__GOAL OF THE EXERCISE__:
Word for word, restate the lines of the data below between those holding "The p.Asp54Phe variant" and "Tutor: About equivalent", inclusive; pictures do not belong in the copy.

________

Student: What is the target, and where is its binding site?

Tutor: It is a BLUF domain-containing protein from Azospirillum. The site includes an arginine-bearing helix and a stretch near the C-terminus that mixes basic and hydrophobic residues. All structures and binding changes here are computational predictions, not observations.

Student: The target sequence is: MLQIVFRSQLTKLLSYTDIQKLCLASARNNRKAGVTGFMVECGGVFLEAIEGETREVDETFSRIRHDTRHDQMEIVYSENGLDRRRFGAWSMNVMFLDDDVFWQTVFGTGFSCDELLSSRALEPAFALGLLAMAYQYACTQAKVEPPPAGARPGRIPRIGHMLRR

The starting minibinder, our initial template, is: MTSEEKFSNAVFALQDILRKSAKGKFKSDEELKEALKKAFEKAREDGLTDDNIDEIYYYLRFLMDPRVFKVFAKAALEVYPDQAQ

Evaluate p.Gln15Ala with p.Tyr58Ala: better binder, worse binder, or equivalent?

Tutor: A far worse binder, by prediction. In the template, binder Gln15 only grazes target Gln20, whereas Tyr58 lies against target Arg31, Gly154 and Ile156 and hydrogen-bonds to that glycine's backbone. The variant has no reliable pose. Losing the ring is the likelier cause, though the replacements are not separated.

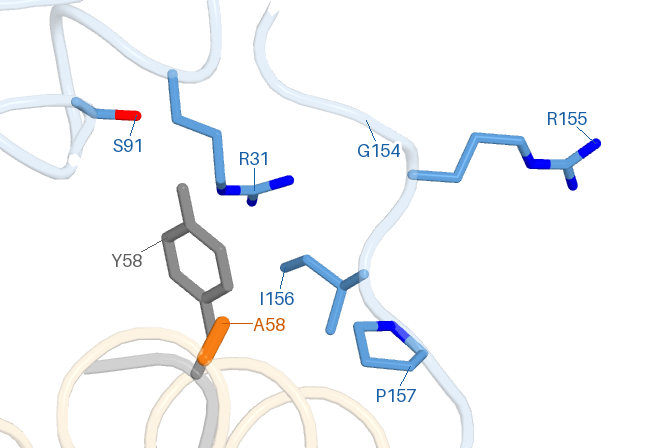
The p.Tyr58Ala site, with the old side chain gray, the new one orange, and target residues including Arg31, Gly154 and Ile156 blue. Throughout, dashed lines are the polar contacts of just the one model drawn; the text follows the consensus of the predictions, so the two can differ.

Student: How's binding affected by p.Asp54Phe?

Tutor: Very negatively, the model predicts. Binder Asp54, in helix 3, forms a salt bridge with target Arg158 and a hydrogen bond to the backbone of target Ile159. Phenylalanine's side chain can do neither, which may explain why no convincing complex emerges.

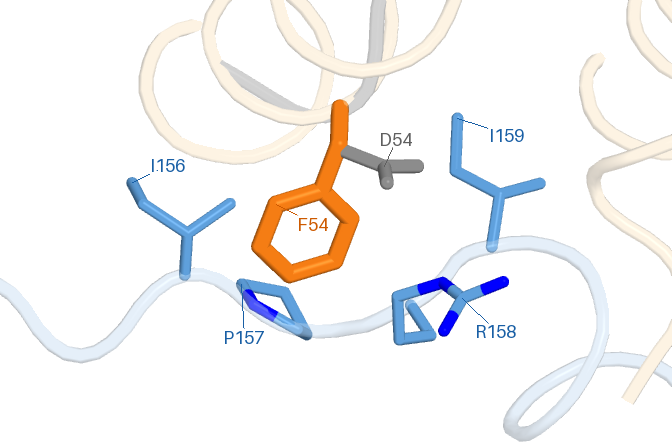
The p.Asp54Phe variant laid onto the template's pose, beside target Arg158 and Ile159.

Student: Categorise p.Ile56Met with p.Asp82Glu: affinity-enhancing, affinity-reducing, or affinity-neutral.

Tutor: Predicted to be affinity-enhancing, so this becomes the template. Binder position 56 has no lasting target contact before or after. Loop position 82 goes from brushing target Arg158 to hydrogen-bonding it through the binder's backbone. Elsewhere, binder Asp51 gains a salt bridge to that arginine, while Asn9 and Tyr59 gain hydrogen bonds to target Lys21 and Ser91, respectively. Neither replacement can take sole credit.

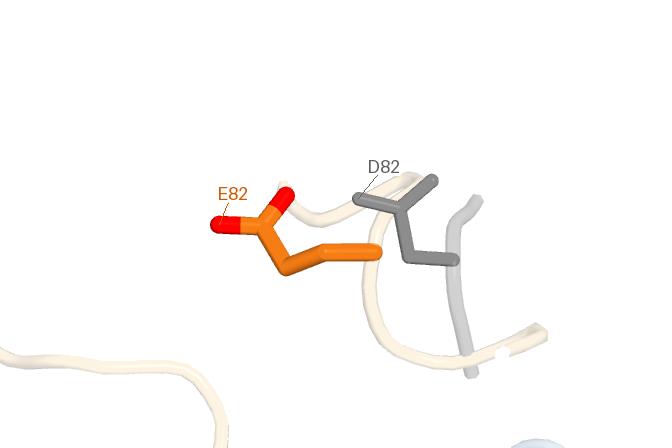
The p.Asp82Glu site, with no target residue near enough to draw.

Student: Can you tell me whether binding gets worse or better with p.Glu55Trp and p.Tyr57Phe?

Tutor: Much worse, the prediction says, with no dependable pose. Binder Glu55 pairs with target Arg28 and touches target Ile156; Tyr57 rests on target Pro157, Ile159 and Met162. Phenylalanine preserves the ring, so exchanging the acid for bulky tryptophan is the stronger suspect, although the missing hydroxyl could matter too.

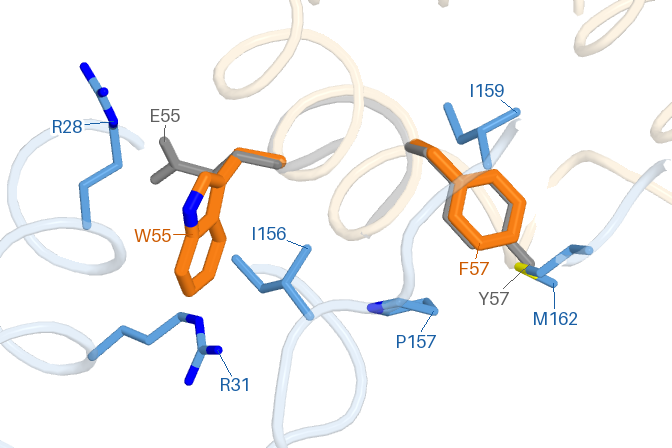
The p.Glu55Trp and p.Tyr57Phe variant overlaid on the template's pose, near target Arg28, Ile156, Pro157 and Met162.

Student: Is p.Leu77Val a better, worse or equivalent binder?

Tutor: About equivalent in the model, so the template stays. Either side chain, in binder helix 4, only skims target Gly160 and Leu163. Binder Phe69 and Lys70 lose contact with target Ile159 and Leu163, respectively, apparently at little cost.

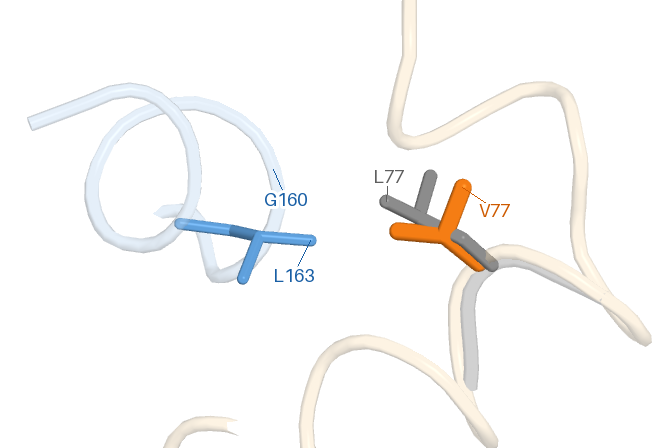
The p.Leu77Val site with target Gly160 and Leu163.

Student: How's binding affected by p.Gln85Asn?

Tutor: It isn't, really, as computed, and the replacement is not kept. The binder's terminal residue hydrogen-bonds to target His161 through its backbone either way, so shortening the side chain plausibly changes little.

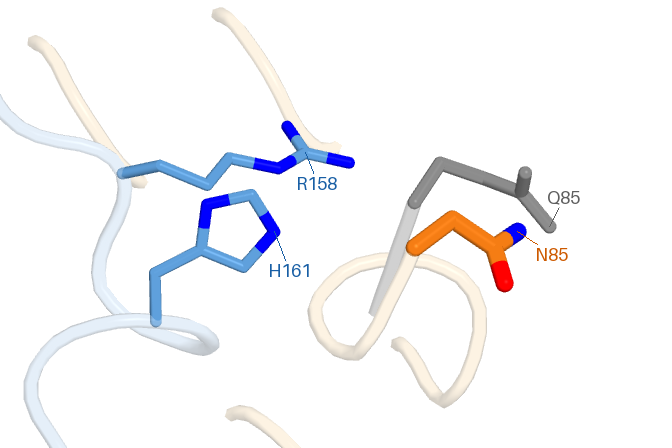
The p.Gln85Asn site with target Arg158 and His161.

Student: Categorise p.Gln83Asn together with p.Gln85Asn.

________

__REPLY TO THE EXERCISE__:
The p.Asp54Phe variant laid onto the template's pose, beside target Arg158 and Ile159.

Student: Categorise p.Ile56Met with p.Asp82Glu: affinity-enhancing, affinity-reducing, or affinity-neutral.

Tutor: Predicted to be affinity-enhancing, so this becomes the template. Binder position 56 has no lasting target contact before or after. Loop position 82 goes from brushing target Arg158 to hydrogen-bonding it through the binder's backbone. Elsewhere, binder Asp51 gains a salt bridge to that arginine, while Asn9 and Tyr59 gain hydrogen bonds to target Lys21 and Ser91, respectively. Neither replacement can take sole credit.

The p.Asp82Glu site, with no target residue near enough to draw.

Student: Can you tell me whether binding gets worse or better with p.Glu55Trp and p.Tyr57Phe?

Tutor: Much worse, the prediction says, with no dependable pose. Binder Glu55 pairs with target Arg28 and touches target Ile156; Tyr57 rests on target Pro157, Ile159 and Met162. Phenylalanine preserves the ring, so exchanging the acid for bulky tryptophan is the stronger suspect, although the missing hydroxyl could matter too.

The p.Glu55Trp and p.Tyr57Phe variant overlaid on the template's pose, near target Arg28, Ile156, Pro157 and Met162.

Student: Is p.Leu77Val a better, worse or equivalent binder?

Tutor: About equivalent in the model, so the template stays. Either side chain, in binder helix 4, only skims target Gly160 and Leu163. Binder Phe69 and Lys70 lose contact with target Ile159 and Leu163, respectively, apparently at little cost.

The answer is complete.